ZineWest Spoken WORD 2012


Lourdes Subijano

It was my love of a bargain that sparked the indulgence. Who could resist a steal, a mere $89 for $249 worth of haircut, shampoo, blow dry, treatment and either colour or a quarter-head of foils, and in a Double Bay salon? Of course, by the time I had the “extras” – highlights and gloss and a jar of Italian wax, all recommended by no less than Kevin, the chief stylist, the $89 had become $210.

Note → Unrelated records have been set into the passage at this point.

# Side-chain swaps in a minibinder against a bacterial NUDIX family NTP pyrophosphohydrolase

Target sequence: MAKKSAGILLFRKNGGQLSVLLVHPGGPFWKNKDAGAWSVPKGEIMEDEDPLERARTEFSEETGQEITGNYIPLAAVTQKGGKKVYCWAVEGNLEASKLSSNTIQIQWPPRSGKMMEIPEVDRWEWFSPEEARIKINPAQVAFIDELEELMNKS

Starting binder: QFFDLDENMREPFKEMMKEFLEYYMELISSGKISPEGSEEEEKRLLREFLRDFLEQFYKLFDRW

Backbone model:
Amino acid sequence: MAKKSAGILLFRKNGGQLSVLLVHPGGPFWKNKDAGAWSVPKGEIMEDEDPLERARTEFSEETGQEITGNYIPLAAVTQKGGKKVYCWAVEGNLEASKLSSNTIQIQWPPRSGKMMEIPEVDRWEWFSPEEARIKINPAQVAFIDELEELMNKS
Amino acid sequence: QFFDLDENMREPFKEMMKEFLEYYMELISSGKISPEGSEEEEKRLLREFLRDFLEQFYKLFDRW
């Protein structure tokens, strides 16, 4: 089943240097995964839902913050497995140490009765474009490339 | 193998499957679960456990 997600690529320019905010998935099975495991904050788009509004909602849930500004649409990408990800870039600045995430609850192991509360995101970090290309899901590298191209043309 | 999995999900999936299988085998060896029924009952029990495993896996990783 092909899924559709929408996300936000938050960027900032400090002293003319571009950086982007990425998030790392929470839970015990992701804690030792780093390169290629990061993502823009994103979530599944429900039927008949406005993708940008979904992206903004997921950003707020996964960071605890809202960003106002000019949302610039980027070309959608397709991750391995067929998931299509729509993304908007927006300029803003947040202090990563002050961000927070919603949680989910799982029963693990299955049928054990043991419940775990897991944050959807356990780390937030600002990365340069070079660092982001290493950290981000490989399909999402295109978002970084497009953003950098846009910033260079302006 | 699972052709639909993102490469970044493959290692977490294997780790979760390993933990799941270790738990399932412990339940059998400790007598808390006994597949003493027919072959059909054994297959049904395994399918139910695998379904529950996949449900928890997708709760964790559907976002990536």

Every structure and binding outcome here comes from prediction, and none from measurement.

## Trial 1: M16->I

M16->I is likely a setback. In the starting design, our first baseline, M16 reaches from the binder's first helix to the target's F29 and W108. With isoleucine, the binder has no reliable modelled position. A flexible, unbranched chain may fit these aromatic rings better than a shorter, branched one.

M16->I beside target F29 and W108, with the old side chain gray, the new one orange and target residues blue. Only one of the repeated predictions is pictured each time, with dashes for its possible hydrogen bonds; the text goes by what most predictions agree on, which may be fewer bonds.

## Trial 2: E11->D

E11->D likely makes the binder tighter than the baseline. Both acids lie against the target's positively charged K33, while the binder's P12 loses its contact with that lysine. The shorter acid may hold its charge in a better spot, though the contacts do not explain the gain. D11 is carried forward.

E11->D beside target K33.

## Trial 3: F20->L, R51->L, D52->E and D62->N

Maltese-born, Italian-speaking and London-trained, Kevin decided on an angular cut for me, “edgy” but balanced by a soft colour for my strong hair.
I watched, fascinated at the speed and precision of his scissors. Young guy, I thought, maybe mid-30s. Garbed in regulation salon black. Skinny. Dark hair. Gay? I couldn’t tell. He said he’d been in Australia eight years, six at the salon, all in all fifteen in the industry.

I said I’d driven straight from work which was at a computer company in Pennant Hills, a long way away.

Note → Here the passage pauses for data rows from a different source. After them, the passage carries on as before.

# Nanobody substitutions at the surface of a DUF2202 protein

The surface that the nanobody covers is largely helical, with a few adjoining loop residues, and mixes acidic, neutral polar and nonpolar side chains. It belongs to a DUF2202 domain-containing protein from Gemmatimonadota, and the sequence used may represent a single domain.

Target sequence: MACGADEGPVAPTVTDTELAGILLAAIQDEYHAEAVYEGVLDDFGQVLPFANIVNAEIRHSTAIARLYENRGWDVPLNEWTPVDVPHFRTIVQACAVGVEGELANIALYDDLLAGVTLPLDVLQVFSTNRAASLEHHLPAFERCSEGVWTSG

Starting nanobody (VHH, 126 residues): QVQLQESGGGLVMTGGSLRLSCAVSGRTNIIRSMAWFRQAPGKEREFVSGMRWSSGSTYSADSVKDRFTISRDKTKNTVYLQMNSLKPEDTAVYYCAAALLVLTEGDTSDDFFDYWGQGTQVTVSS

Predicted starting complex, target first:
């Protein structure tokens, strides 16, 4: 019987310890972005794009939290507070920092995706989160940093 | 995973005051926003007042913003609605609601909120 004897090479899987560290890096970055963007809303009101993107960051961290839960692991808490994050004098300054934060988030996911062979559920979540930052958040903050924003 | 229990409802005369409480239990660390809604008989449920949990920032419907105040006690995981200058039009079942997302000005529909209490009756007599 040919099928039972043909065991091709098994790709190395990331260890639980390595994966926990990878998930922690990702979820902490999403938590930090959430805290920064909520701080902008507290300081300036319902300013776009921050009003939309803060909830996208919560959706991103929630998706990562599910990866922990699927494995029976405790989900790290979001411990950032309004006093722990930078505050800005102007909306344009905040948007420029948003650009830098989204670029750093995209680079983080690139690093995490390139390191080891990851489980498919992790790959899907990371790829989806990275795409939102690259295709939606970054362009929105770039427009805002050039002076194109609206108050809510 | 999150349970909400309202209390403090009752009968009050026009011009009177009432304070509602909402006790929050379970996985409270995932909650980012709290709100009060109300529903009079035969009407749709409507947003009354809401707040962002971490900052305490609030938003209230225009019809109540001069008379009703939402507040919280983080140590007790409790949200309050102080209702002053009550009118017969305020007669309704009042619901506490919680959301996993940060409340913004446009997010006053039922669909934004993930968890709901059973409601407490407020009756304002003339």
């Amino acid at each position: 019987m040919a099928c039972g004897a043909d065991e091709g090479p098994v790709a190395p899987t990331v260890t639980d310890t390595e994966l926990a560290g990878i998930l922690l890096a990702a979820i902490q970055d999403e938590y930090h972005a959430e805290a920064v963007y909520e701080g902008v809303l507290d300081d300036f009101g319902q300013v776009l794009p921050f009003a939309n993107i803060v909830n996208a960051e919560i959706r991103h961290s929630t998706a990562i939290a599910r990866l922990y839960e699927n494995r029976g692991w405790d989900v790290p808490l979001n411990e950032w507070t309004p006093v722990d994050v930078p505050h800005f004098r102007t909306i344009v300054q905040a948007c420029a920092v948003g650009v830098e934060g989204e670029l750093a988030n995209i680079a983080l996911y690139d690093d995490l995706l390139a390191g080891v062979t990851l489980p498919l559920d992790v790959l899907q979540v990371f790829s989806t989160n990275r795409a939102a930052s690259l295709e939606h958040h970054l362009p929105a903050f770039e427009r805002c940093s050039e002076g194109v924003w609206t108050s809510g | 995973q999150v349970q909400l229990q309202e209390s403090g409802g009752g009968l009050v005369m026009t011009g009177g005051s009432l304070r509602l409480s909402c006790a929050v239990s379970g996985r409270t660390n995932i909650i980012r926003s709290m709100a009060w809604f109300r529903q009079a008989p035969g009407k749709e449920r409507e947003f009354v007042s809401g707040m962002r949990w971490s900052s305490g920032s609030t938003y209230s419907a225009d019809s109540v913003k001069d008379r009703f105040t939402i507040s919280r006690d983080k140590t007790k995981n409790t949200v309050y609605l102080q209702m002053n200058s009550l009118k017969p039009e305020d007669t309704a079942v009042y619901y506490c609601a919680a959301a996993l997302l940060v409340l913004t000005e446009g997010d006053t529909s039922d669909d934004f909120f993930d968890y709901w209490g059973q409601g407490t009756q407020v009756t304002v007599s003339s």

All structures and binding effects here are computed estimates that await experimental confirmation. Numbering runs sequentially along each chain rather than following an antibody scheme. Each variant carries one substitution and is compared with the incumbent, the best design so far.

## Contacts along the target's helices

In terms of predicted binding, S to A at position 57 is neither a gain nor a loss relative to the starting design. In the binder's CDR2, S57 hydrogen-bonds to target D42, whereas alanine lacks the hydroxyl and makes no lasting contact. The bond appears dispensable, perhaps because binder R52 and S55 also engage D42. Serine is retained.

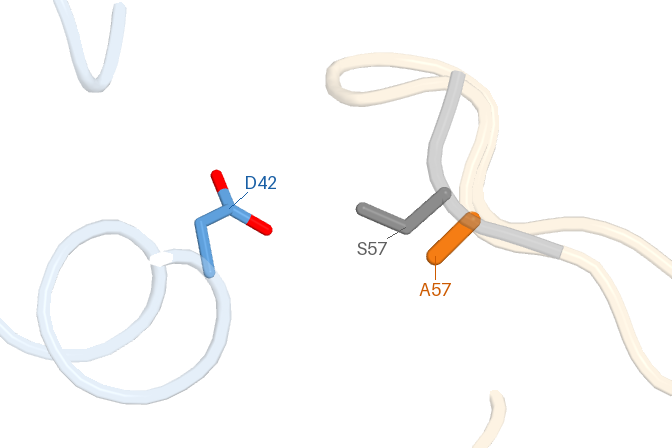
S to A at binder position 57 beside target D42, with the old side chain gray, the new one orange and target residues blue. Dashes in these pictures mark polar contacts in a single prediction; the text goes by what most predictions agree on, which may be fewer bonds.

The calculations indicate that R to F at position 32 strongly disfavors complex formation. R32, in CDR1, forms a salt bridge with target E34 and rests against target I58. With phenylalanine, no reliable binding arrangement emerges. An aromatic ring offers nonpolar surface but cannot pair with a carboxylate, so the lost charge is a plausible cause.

‘Is that near Castle Hill, where they have big houses?’
‘Yes, indeed,’ I replied. No need to tell him I lived in a unit in another suburb.

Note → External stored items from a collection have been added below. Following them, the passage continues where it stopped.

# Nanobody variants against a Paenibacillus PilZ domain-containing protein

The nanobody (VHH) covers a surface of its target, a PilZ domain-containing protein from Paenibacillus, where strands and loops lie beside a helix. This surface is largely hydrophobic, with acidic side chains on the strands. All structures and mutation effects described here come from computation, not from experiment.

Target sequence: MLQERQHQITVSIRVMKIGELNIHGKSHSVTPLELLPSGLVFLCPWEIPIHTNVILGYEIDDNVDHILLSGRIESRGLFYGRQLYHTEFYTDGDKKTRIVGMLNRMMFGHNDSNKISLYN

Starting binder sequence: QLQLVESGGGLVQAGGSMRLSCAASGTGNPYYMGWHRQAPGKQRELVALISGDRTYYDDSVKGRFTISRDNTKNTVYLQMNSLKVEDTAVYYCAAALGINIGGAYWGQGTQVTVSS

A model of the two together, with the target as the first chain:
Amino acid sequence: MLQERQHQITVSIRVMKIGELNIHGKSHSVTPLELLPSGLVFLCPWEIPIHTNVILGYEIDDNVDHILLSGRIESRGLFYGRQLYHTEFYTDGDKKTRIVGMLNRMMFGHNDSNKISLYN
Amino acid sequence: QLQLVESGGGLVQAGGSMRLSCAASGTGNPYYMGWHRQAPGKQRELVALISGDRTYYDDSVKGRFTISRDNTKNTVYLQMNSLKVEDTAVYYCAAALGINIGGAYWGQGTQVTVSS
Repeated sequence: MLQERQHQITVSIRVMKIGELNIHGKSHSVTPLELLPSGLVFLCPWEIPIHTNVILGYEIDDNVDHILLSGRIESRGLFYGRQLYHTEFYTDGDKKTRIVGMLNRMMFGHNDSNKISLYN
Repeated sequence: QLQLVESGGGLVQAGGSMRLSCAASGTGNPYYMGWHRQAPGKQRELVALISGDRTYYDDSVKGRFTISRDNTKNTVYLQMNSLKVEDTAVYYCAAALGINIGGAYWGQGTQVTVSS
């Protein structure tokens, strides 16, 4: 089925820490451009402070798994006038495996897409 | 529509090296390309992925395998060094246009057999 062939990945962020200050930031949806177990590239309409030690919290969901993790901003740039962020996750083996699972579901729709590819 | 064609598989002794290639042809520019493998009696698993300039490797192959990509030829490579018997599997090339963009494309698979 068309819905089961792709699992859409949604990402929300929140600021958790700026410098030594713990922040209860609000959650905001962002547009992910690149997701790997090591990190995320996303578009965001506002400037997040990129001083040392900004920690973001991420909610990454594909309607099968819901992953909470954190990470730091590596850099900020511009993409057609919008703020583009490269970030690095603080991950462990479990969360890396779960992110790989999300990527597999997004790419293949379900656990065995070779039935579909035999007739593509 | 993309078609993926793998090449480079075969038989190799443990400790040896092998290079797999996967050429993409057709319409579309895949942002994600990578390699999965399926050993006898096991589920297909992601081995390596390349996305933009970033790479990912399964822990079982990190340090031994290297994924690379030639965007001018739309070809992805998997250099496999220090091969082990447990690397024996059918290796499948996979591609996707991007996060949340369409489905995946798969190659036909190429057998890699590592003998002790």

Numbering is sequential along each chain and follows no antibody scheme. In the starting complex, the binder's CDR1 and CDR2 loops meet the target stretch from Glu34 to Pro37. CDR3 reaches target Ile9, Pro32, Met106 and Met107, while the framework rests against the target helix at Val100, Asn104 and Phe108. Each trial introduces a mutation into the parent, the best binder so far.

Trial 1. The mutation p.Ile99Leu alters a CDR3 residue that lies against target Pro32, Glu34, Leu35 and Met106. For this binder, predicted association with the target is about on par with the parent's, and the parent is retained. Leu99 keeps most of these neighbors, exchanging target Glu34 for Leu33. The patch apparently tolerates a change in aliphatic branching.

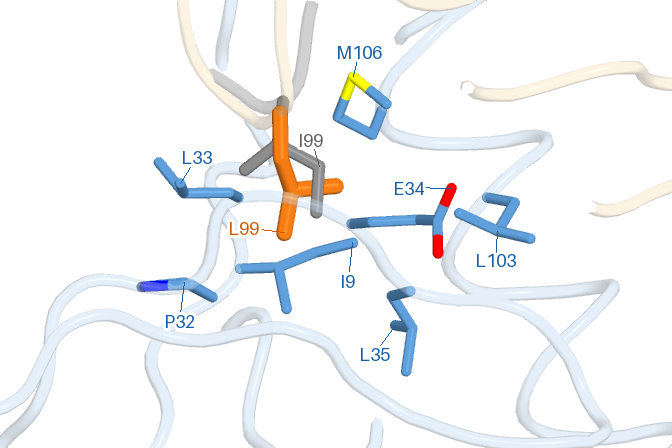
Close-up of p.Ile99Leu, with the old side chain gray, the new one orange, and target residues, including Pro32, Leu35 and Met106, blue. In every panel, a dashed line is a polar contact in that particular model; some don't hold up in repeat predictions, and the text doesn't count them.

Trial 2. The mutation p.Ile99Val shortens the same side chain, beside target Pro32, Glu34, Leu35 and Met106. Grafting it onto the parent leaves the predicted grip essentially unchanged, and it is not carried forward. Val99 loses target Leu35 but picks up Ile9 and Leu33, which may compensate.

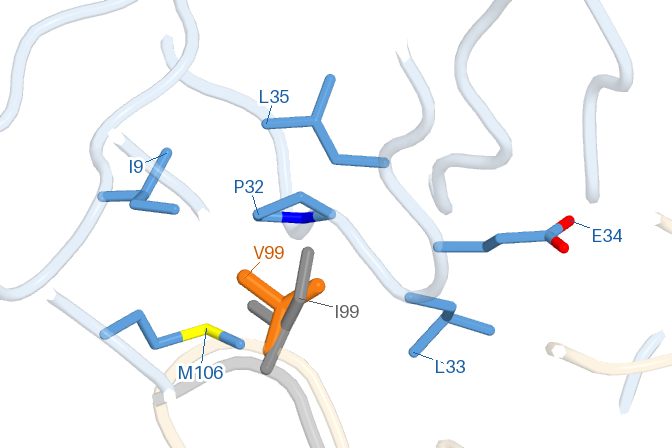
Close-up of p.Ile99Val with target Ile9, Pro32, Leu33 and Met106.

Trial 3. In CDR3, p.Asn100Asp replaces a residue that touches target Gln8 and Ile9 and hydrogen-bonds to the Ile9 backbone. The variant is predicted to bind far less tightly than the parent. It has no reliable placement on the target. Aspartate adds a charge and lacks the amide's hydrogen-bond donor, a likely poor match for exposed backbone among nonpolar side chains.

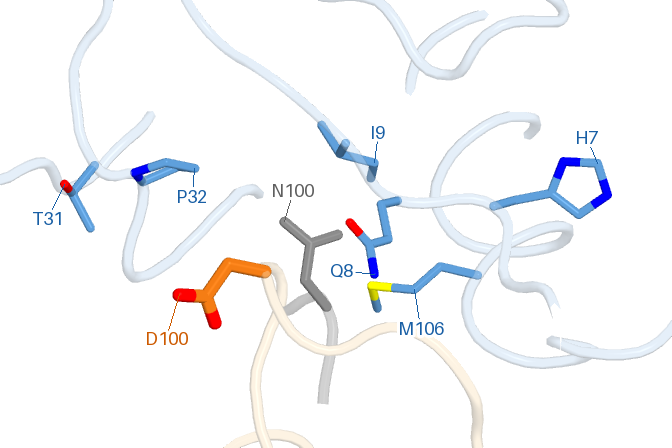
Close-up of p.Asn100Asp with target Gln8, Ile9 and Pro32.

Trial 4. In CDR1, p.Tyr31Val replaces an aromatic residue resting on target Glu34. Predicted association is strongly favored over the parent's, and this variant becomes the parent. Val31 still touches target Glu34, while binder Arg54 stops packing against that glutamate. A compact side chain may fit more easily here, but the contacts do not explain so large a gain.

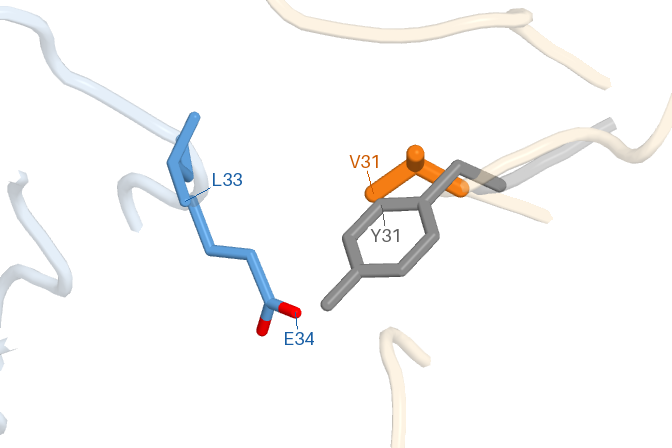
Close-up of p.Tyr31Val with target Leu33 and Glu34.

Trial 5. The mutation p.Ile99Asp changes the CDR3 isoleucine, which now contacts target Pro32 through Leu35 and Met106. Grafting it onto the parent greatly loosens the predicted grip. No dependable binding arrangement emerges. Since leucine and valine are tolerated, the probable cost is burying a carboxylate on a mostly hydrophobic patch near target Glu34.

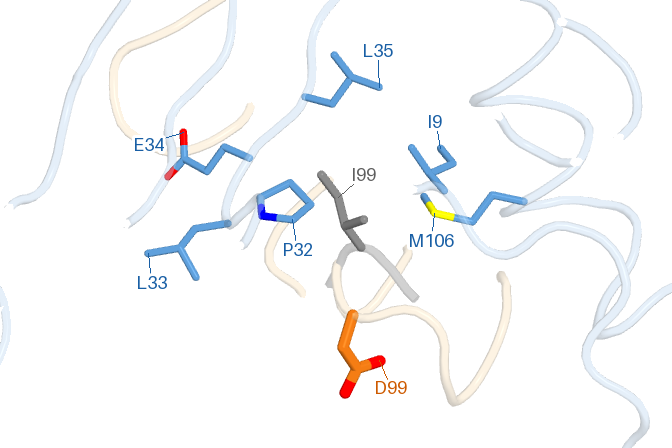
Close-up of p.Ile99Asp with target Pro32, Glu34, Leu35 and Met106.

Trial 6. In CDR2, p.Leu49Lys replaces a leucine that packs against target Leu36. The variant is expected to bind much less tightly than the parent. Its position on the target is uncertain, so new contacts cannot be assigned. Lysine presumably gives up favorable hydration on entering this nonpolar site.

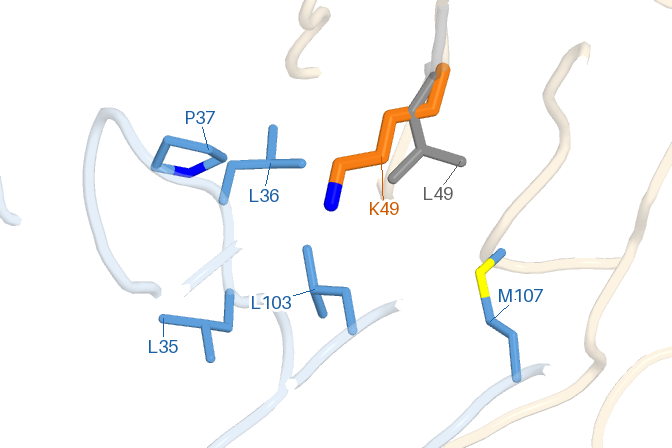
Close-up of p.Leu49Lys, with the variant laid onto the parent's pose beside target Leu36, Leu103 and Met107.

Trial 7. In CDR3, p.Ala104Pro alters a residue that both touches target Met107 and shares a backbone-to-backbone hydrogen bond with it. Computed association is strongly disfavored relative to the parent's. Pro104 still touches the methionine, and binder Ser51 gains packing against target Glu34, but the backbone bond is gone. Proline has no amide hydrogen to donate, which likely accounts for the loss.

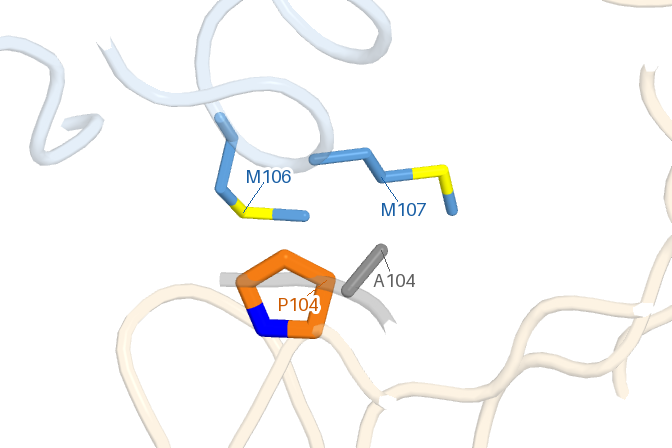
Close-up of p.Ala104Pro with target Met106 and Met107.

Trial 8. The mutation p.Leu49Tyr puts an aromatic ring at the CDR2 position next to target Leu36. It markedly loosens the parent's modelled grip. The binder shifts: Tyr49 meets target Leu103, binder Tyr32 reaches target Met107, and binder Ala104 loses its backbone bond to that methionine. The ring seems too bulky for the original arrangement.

I wasn’t one to pay much attention to my appearance, just the cursory glance at the mirror and a swipe with the comb before I left for work in the morning. But I found these visits to the hairdresser something of a surface rework – my greying roots covered up, fringe shortened, an over-all trim to hair which tended to grow unevenly if left alone for two months. They were atypical “me” time – sitting in front of a mirror with a cup of tea, poring over a pile of women’s magazines, my chance to catch up with Hollywood or royal gossip, usually at a Korean salon in Epping or an Indonesian hairdresser’s in Blacktown, where for two hours, it was someone’s highest priority to make me look better.

But why Double Bay? I guess the voucher came my way, like the rest of the special offers that arrive in my email inbox every day. I was going to unsubscribe from Deals-of-the-Day but thought there was no harm in knowing what was around. The last time I pressed the “Buy Now” button, it was for a limited edition, top-of-the-line, 18/8 stainless steel, BPA-free water bottle. Why, I know people who have gone hot air ballooning and jet-skiing on these vouchers and had the time of their life.

As for the haircut, OK it wasn’t with Toni & Guy but still, the salon was in Double-Bay-Double-Pay. Surely, I deserved a treat, like the occasional fine dining by the harbour, a change from the all-you-can-eat at the RSL or yum cha. I chuckled silently. If I could relay the comparison to my Korean or Indonesian hairdressers, and be understood, I’m sure the ladies would see the humour and laugh.

And so for the haute coiffure experience I had driven east, where the fifty-minute trip through the motorways cost $12 in tolls each way. Thinking my synthetic no-nonsense maroon ESPRIT hold-all wasn’t hoity-toity enough for the occasion, I also unwrapped a Coach handbag a friend had given me for my birthday, still unused because its zipped middle section wasn’t large enough to contain my wallet and phone.

‘Crown-out. Crown-out,’ Kevin was showing me how to blow-dry my hair. Then he scooped a small blob of the Italian wax from the jar, warmed it in his palms and scrunched it into my tresses, pulling at the roots, separating tufts by pressing them between his thumb and forefinger until they spiked up, then giving them a final twist.

‘You look twenty years younger,’ he cooed.
‘And there’s absolutely nothing wrong with that,’ I beamed at him.

Kevin disappeared into the back room to get my jacket and held it as I slipped my arms through the sleeves.

‘See you next time, funky I.T. girl from Pennant Hills.’ I could almost see an invisible wink.

As I paid for the haircut, the lady at the counter explained that for my next visit, I could have the exact package, minus the product but also with Kevin, for $280. I pocketed the salon’s card.

Six weeks later, the greys were showing through again.

‘You call at right time,’ the Indonesian hairdresser said over the phone. ‘We have Mother’s Day package – cut, colour, treatment – only $50.’ But, she added, if I spent $100 or more – there were so many extras and products to choose from – she’d give me a voucher for a free mini-facial next door at the beauty clinic she’d recently opened.